On the other hand, it can be argued that the case of the Demon Drummer of Tedworth was not a key turning
point as the level of popular interest, ranging from that of neighbours to King Charles II himself, prompted a
continuation of witchcraft beliefs among the majority. Indeed, the discussion of the events in two widely read
newspapers, ‘Mercurius Publicus’ and ‘The Kingdom’s Intelligencer’, heavily contributed to the notoriety of the
case, while rumours that Drury’s confession to bewitching Mompesson intensified interest; this is best
evidenced through the work of Joseph Glanvill. For example, after visiting the house himself in 1663 and
speaking to eyewitnesses, he proposed to the Royal Society that the study of witchcraft in a rational, scientific
way was achievable; although such a notion was rejected by the institution itself, it is true that many others
favoured his approach and it is through this that he made much of his reputation as a member.

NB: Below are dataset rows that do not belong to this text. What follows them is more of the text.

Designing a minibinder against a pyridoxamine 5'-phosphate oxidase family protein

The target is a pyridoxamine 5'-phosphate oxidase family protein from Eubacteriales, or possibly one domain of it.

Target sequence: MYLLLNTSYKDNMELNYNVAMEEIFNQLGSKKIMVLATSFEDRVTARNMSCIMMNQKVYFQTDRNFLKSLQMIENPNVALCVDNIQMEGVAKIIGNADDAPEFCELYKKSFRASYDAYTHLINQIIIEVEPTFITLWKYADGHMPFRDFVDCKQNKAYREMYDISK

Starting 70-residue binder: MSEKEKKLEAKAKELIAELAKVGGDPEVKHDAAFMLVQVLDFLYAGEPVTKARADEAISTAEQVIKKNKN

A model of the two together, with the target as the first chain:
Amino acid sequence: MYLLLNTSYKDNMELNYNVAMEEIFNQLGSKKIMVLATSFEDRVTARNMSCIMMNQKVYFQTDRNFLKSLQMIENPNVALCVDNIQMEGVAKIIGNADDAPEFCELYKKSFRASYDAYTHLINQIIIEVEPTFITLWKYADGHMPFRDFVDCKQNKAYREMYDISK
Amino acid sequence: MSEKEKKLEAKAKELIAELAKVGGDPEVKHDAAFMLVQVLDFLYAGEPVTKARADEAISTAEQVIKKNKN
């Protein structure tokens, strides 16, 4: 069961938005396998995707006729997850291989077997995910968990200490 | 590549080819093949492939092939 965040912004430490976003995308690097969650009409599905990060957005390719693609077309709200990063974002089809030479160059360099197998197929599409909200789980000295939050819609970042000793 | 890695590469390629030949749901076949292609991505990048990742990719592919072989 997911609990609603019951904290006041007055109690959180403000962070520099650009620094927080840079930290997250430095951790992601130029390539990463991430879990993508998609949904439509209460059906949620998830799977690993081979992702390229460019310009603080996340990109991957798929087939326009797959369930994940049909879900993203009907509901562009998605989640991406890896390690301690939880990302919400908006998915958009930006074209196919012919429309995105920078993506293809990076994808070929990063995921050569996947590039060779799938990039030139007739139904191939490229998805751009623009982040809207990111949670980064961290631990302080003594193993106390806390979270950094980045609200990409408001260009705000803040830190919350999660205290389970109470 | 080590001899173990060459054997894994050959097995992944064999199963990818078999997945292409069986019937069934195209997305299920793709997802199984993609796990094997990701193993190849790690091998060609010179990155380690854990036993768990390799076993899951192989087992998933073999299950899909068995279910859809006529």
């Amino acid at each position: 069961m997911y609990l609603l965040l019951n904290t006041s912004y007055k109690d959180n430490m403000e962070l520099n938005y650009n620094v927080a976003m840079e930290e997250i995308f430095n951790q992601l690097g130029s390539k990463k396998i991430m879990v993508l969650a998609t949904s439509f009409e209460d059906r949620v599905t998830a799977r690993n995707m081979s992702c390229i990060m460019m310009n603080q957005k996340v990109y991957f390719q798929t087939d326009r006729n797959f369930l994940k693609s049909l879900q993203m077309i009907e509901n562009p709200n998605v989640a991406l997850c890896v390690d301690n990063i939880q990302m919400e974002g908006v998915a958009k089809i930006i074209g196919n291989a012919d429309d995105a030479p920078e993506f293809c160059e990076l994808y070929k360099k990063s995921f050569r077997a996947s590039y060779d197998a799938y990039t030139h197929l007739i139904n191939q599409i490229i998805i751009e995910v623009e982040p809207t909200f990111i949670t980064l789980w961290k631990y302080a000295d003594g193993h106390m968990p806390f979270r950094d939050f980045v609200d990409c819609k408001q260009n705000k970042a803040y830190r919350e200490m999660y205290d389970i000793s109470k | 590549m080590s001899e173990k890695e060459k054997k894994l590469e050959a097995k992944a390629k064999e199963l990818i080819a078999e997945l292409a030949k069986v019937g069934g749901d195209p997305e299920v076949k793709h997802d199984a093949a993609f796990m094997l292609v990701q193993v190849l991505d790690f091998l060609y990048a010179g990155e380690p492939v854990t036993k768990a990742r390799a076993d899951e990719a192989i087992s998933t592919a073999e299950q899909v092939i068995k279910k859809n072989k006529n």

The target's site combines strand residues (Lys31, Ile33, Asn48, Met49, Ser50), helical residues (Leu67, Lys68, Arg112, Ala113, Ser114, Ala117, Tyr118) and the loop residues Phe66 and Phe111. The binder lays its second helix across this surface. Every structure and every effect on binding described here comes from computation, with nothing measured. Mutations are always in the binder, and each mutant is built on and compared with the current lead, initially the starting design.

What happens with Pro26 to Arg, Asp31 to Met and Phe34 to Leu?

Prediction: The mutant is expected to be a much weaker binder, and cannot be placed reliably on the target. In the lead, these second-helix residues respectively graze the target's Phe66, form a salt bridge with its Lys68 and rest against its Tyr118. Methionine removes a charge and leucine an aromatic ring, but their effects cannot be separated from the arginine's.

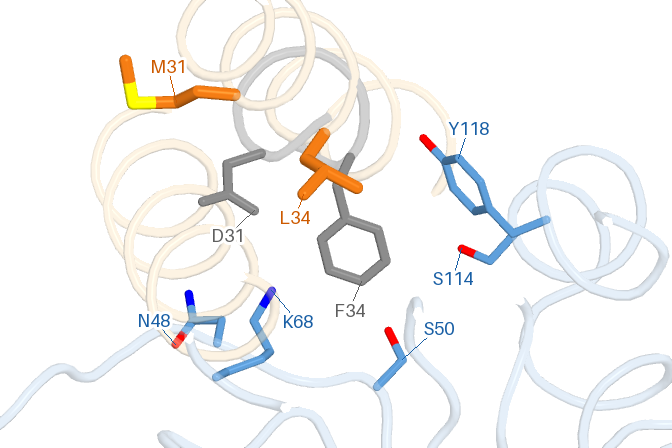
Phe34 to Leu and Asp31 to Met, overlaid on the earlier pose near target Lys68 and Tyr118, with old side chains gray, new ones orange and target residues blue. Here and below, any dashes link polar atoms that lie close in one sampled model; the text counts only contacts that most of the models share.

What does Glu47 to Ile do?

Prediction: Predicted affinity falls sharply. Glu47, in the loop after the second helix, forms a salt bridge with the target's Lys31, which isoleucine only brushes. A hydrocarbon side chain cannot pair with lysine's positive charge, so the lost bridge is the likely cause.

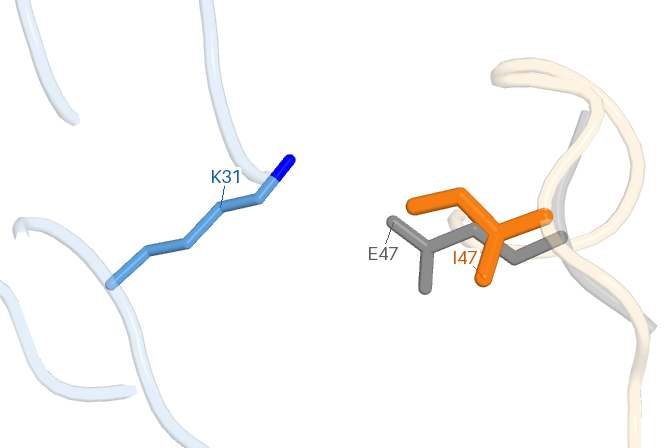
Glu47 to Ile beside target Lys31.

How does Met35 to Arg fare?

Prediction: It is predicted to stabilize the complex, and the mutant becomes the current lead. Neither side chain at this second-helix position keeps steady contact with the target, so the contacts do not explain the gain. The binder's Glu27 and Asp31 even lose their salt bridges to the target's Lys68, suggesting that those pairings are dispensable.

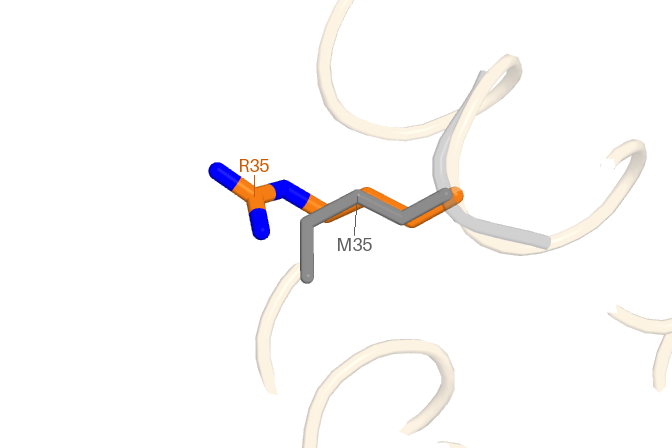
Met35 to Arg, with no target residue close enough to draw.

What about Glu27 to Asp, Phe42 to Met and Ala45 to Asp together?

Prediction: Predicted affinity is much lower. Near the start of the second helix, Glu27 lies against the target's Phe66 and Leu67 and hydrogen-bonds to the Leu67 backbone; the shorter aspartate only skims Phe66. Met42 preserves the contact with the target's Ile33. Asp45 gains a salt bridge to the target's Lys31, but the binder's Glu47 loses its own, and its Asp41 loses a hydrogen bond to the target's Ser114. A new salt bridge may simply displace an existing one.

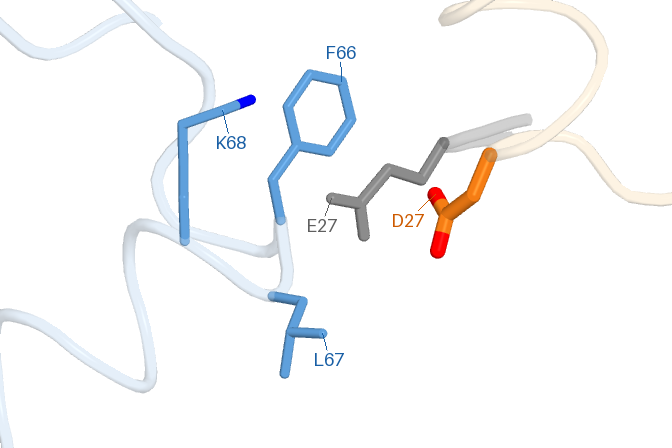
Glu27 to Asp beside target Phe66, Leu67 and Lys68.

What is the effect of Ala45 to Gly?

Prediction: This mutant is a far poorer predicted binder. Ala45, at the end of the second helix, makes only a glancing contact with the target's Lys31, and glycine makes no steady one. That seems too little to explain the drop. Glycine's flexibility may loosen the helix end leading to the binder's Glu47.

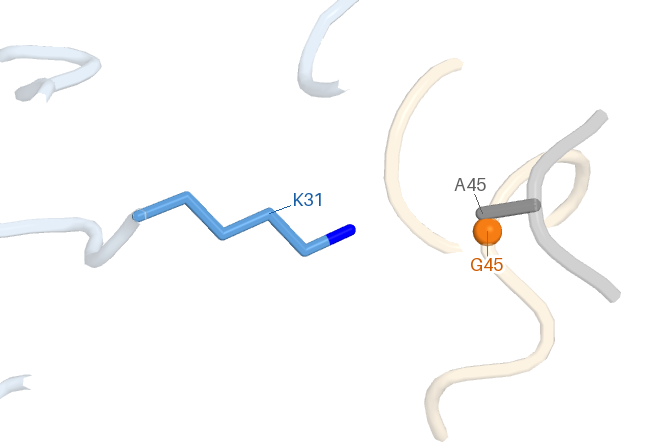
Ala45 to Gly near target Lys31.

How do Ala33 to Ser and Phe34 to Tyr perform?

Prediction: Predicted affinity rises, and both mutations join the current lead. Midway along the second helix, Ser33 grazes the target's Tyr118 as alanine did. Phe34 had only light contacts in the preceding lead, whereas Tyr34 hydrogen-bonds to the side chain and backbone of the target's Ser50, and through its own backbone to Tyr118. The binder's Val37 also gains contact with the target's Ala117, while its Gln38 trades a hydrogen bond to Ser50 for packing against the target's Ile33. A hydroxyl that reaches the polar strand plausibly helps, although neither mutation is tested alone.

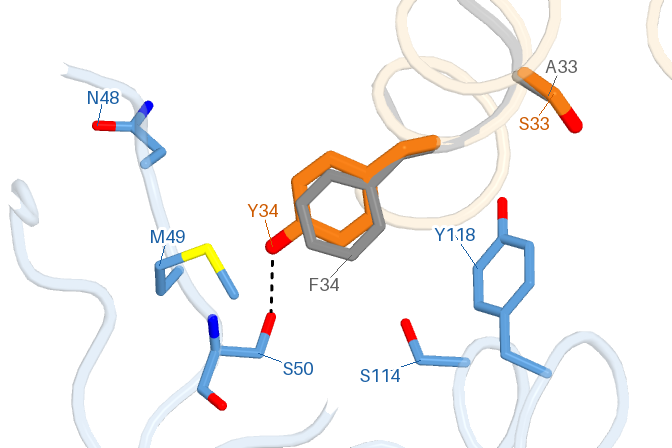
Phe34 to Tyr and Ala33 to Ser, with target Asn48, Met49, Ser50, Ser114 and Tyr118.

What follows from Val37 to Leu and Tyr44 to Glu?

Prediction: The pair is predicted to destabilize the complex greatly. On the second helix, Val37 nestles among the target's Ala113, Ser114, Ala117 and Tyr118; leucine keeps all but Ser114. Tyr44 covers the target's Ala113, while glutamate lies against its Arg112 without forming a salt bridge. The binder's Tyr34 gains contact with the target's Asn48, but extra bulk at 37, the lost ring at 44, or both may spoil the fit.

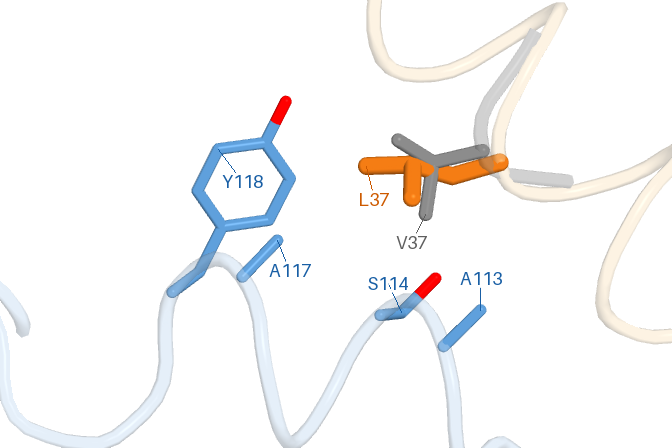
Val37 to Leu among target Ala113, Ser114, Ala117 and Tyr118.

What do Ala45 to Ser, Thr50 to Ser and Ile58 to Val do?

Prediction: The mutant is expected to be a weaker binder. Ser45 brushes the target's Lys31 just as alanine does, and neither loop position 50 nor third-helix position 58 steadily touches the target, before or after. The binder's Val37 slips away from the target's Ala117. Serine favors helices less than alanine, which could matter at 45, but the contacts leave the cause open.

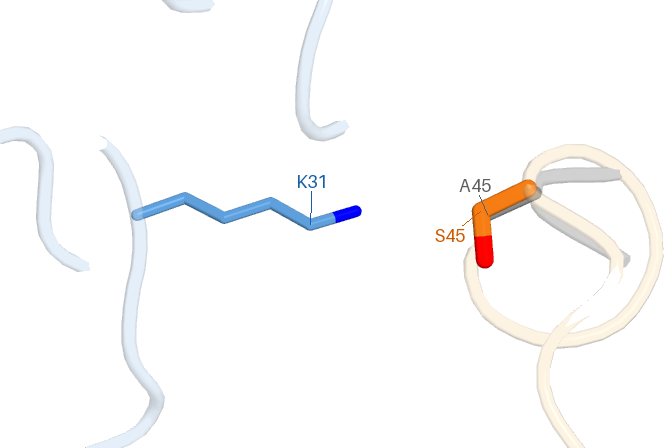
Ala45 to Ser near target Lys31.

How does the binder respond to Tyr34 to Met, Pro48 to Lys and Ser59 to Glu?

However, through
the Royal Society’s approval of Webster’s sceptical response to Glanvill’s work, it may be argued that the
publication of sceptic works served as more significant turning points, in particular Scot’s ‘The Discoverie of
Witchcraft’ in 1584. Indeed, this publication was central in undermining certainties that witchcraft existed and
providing the origins for the work of future authors, such as by proposing that harm by witches was solely done
through natural means, including administering poison; Ady’s ‘A Candle in the Dark’ (1656) essentially served
as a revision of this message, and demonstrated an emphasis on Biblical evidence which in turn influenced
Webster. Furthermore, Scot’s suggestion that many women who genuinely believed they were witches were
suffering from delusions is echoed by Hobbes decades later in ‘Leviathan’ (1651); while Scot’s work may have
lacked influence in the short term due to the extent of censorship enforced by the superstitious James VI, it is
clear that it was fundamental in inspiring later great thinkers who were able to be more openly sceptical and thus
can be perceived as a key turning point in changing attitudes to witchcraft.